Written by Finbarr Doyle and Jeda de Brí
Directed by Jeda de Brí
Produced by Davey Kelleher
Performed by Katie McCann, Clodagh Mooney Duggan and Finbarr Doyle
A couple of hours spent at the theatre are always a treat; sometimes even regardless of the play, especially at the Lyric theatre, Belfast. I often aim to arrive slightly early to enjoy the view of the Lagan with a glass of Tempranillo. Although the play doesn’t always affect your enjoyment at the Lyric, of course it’s a definite enhancement, and this was certainly the case with Tryst.
I recently saw Tryst, a Dublin production, on a relaxed Friday night, glass of wine in hand, not really sure what to expect from the vague description and basic set. But the parallels to basic have to be left there, because Tryst was anything but. From the outset, I was immediately impressed by the strength of the dialogue, and advanced to being blown away by the complexity of the dynamics as the script progressed. The acting was as much of an accolade as the script; the actors oscillated in perfect tandem, none standing out against the others, as the performances were equally powerful. It’s likely that what you derive from the narrative will depend largely on your personal affiliations with the characters, and will probably inspire heated discussions about who was more at fault.

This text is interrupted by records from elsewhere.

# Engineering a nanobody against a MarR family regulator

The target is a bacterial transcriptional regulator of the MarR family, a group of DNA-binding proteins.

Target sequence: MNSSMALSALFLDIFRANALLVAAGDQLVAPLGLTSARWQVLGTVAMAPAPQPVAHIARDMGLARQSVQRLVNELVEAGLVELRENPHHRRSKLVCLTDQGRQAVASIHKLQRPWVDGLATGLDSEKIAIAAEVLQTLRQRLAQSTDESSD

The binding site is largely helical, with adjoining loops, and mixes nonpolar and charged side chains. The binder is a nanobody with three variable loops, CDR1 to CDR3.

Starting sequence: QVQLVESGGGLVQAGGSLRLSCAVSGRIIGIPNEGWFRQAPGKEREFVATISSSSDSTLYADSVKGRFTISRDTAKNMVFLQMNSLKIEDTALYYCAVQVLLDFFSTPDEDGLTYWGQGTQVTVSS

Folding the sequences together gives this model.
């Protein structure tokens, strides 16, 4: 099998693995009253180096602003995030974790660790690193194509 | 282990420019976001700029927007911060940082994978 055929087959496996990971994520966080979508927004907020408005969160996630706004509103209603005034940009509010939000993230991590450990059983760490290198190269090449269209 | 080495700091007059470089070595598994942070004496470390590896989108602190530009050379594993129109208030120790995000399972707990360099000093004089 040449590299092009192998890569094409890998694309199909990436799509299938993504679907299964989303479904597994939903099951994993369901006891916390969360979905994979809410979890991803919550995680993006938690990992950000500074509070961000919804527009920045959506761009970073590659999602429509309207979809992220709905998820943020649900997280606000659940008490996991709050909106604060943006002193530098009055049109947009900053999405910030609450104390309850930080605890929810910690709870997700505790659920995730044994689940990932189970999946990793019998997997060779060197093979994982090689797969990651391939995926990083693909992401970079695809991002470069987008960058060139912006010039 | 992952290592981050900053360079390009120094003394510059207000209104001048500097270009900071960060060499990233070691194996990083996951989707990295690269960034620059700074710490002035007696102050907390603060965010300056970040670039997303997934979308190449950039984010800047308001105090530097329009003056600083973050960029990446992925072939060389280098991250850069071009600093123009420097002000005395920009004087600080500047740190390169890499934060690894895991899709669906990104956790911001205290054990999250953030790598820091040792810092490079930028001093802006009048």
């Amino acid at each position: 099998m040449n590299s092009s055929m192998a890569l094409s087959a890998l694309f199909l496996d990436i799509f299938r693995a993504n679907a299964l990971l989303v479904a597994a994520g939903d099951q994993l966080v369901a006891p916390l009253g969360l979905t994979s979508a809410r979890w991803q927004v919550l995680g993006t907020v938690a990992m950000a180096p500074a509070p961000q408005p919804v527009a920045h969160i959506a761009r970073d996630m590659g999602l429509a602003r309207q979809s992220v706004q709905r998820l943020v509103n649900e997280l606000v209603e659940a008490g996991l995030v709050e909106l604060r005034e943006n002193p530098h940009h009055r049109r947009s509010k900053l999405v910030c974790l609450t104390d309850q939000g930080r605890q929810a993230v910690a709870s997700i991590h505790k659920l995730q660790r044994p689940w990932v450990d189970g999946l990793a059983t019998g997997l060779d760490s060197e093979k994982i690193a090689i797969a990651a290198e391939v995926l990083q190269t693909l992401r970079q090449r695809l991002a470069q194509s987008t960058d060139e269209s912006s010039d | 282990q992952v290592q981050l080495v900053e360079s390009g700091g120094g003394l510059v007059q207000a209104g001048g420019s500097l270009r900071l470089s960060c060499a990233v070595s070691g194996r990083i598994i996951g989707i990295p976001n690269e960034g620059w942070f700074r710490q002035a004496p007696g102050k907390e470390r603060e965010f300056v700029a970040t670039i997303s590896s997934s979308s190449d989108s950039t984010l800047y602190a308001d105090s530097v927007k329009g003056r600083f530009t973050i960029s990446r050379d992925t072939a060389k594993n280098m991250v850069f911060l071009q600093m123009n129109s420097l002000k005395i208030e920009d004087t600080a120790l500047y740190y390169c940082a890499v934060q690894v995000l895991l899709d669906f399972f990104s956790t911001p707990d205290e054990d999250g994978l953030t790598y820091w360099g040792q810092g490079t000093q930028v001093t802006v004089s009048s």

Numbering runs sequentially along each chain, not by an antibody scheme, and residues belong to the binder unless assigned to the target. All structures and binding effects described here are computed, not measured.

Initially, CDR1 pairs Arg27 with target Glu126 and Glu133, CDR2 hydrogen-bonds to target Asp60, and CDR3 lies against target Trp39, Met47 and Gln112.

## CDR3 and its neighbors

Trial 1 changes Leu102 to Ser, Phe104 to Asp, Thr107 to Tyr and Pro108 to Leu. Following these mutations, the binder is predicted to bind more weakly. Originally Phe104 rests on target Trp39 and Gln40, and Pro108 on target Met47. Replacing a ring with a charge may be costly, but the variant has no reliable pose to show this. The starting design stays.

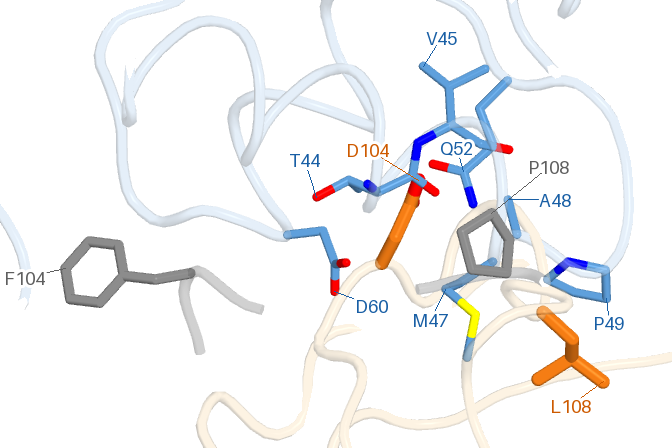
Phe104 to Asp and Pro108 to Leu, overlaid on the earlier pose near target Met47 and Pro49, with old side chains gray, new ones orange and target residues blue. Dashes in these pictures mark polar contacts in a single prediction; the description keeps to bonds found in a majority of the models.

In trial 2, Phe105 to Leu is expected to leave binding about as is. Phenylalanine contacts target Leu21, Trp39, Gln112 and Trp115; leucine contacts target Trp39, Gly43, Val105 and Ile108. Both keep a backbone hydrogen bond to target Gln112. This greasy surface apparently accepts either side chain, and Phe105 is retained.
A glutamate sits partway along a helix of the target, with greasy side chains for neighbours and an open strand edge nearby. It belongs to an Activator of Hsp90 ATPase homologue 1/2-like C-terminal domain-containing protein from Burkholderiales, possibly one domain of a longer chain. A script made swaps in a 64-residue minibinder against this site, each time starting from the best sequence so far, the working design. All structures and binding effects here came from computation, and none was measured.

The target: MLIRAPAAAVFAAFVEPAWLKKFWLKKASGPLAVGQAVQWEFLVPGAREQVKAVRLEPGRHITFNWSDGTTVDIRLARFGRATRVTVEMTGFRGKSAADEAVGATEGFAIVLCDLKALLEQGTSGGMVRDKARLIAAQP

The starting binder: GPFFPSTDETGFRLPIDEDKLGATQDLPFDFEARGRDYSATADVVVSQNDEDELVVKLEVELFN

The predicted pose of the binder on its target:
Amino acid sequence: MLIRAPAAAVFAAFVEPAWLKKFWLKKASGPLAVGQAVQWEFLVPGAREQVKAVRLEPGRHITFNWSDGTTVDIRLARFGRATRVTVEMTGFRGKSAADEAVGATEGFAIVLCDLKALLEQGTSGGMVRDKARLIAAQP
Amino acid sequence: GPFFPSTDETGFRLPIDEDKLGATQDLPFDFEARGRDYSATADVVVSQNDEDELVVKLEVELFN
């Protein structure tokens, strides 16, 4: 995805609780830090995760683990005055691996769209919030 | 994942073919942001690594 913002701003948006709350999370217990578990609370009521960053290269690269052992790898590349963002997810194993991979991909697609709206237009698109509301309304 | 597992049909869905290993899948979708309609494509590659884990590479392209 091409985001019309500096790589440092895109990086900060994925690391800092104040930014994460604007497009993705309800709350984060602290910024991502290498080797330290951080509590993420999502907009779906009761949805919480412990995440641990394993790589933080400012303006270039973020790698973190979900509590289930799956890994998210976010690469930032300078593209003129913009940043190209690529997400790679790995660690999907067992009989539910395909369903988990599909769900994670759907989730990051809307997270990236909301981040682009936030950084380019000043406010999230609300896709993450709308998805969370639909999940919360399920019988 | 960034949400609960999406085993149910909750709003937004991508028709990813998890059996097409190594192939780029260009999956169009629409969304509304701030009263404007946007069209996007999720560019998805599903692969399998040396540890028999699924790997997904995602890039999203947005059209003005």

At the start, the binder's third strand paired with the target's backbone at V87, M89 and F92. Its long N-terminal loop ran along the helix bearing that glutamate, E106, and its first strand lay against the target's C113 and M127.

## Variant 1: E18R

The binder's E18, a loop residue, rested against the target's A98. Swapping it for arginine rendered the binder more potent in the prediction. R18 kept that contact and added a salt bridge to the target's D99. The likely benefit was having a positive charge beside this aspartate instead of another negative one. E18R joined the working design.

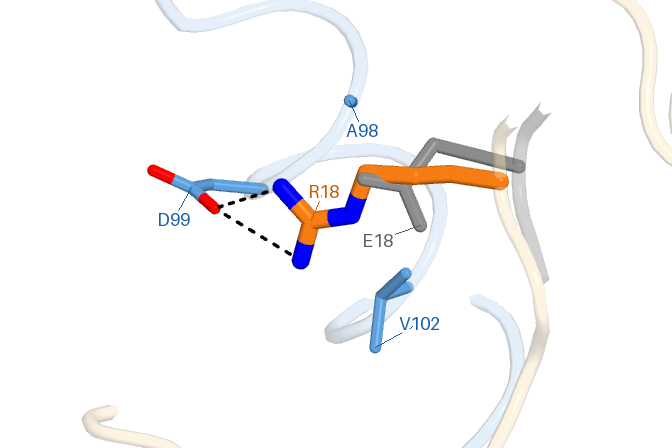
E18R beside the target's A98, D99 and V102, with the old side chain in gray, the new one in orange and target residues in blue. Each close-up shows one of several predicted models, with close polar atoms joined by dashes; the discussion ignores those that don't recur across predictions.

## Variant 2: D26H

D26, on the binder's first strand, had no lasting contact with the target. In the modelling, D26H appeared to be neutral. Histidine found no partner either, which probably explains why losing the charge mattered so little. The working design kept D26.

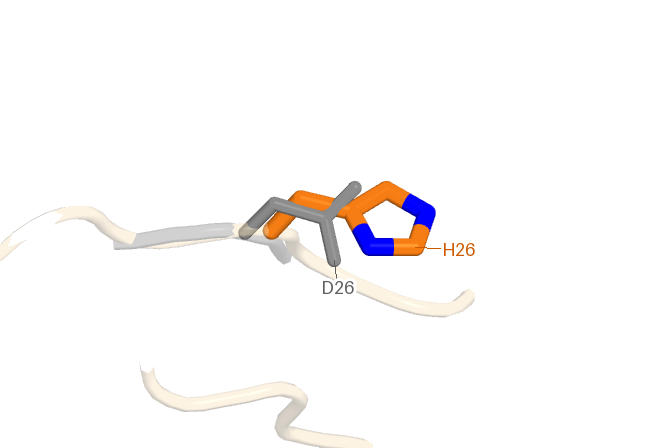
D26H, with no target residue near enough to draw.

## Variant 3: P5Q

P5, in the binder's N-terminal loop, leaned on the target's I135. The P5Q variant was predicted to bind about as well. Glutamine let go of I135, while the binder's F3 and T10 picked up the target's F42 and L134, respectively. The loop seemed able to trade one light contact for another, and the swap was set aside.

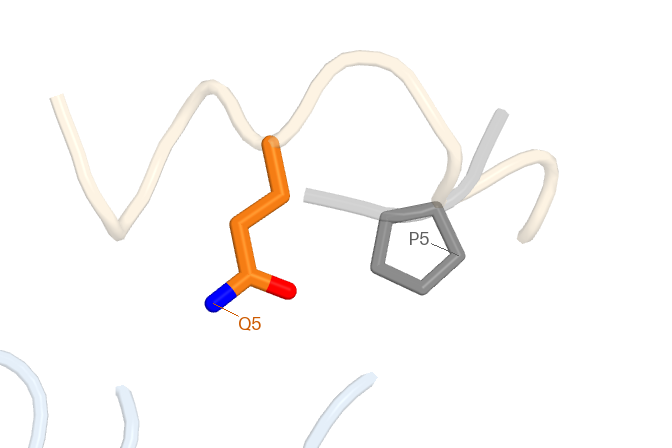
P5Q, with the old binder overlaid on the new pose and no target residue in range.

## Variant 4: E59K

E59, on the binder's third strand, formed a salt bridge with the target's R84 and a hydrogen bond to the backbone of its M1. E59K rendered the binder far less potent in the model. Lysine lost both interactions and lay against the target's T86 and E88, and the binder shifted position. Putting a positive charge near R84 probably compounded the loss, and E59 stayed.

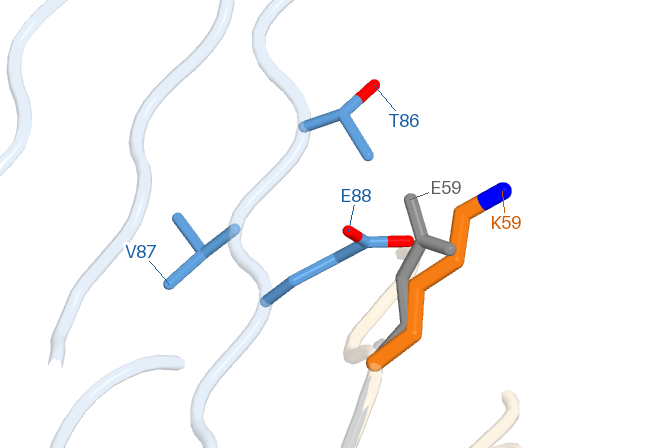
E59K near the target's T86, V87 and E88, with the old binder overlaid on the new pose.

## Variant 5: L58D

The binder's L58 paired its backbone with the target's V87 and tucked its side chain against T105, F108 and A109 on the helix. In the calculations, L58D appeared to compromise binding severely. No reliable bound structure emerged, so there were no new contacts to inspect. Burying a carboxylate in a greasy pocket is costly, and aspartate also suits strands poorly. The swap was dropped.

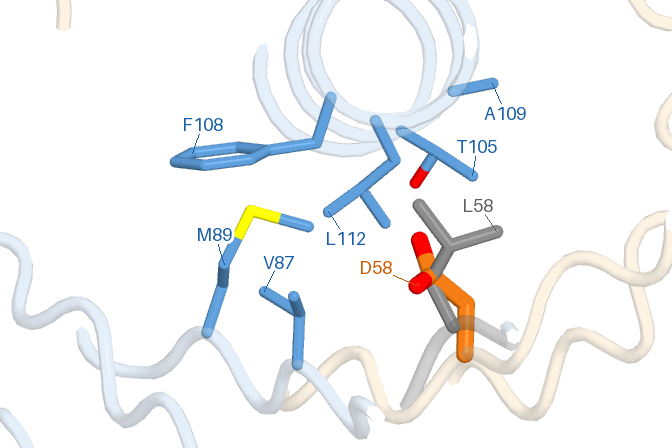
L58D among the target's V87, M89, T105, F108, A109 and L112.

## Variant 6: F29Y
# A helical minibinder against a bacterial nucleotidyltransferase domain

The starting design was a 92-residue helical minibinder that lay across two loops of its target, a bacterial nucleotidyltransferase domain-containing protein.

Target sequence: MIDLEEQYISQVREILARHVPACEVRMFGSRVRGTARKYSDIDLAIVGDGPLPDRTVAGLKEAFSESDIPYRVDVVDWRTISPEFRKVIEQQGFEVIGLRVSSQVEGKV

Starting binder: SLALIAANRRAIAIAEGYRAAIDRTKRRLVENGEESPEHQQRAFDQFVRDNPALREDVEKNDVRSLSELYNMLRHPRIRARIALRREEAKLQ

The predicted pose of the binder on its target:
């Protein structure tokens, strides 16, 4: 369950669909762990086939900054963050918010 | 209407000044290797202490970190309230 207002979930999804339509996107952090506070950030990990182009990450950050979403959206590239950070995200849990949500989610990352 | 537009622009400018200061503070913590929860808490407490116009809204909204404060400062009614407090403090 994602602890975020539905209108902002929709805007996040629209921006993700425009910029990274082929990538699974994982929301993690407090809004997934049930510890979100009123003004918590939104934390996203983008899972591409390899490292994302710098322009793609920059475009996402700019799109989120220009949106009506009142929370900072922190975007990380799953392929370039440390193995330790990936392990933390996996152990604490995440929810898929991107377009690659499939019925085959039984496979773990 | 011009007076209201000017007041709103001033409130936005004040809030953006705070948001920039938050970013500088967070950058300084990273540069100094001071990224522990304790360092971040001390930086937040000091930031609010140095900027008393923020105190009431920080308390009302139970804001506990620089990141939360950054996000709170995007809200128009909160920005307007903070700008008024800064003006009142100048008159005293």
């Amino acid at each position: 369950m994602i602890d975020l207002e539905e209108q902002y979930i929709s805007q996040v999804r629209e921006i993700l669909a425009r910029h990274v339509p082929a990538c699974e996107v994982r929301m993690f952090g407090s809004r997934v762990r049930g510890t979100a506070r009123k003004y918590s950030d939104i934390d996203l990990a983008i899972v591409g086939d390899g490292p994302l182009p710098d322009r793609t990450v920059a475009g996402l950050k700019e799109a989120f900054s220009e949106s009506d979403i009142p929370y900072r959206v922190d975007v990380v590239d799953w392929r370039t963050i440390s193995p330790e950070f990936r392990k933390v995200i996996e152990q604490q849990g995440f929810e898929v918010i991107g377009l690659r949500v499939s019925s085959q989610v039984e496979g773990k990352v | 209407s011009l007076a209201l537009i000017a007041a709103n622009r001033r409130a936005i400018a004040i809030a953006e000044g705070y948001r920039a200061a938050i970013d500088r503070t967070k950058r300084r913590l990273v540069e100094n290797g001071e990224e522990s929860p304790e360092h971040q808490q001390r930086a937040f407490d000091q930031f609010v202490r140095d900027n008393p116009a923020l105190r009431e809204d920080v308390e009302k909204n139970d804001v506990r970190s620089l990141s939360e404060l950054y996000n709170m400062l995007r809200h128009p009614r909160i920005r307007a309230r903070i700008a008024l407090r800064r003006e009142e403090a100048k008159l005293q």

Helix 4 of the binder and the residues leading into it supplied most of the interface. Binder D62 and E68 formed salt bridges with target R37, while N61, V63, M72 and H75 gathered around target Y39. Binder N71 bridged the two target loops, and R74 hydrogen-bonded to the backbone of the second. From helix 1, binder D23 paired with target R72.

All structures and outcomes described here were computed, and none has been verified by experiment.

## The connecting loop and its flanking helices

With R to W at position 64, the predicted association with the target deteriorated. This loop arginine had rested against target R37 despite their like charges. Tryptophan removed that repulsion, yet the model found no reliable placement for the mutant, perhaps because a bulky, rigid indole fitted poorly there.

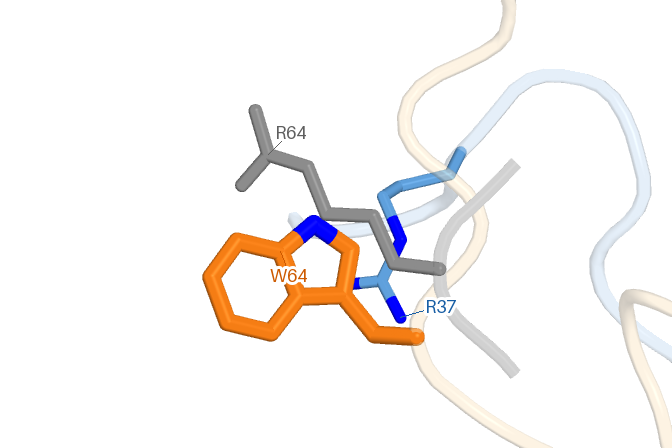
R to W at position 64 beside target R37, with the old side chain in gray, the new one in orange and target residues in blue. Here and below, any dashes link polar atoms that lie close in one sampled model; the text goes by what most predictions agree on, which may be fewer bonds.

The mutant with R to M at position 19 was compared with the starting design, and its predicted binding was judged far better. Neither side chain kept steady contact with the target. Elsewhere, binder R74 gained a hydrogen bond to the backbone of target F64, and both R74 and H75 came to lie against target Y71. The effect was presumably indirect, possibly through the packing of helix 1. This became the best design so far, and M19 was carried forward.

Finbarr Doyle said more with an expression than most could with speech. His face was a reflection of every nuance of emotion between all three of the performers. And as much as he had us torn over his motives, we were still in tears of mirth after he perfectly delivered a comedic line. Katie McCann could set her jaw and instigate fear with a glare and a sharply delivered unmerciful line, making her character, Steph, sometimes intentionally difficult to like, even though she was technically the hardest done by. Clodagh Mooney Duggan portrayed Rachel as entirely victimised and doe-eyed, when in reality she likely had a chip on her shoulder and an axe to grind.
I have a secret love for taking a moment out at the theatre or cinema, sneaking glances behind me to observe audience reactions. During Tryst I saw one man cringing into the palm of his hand, another creased over with laughter, and a woman covering her mouth with shock. And this was all during the same scene.
Tryst was fraught with complexities that the audience wasn’t privy to as they happened before the action plot, and so we were left wondering whether every folly can be reduced into the simplicities of perspective, and if anything is ever as black and white as it may seem. And so, overriding all senses of condemnation, we, the audience, were left feeling bereft for all involved.
Tryst successfully juggled the intricacies of sexual politics and friendship, and why they should stay at least ten feet away from each other at all times. Consisting of countless difficult moments of denunciation as friend and loved ones turned on each other, Tryst was fraught with tension that made it uncomfortable viewing even though you don’t want to be anywhere else.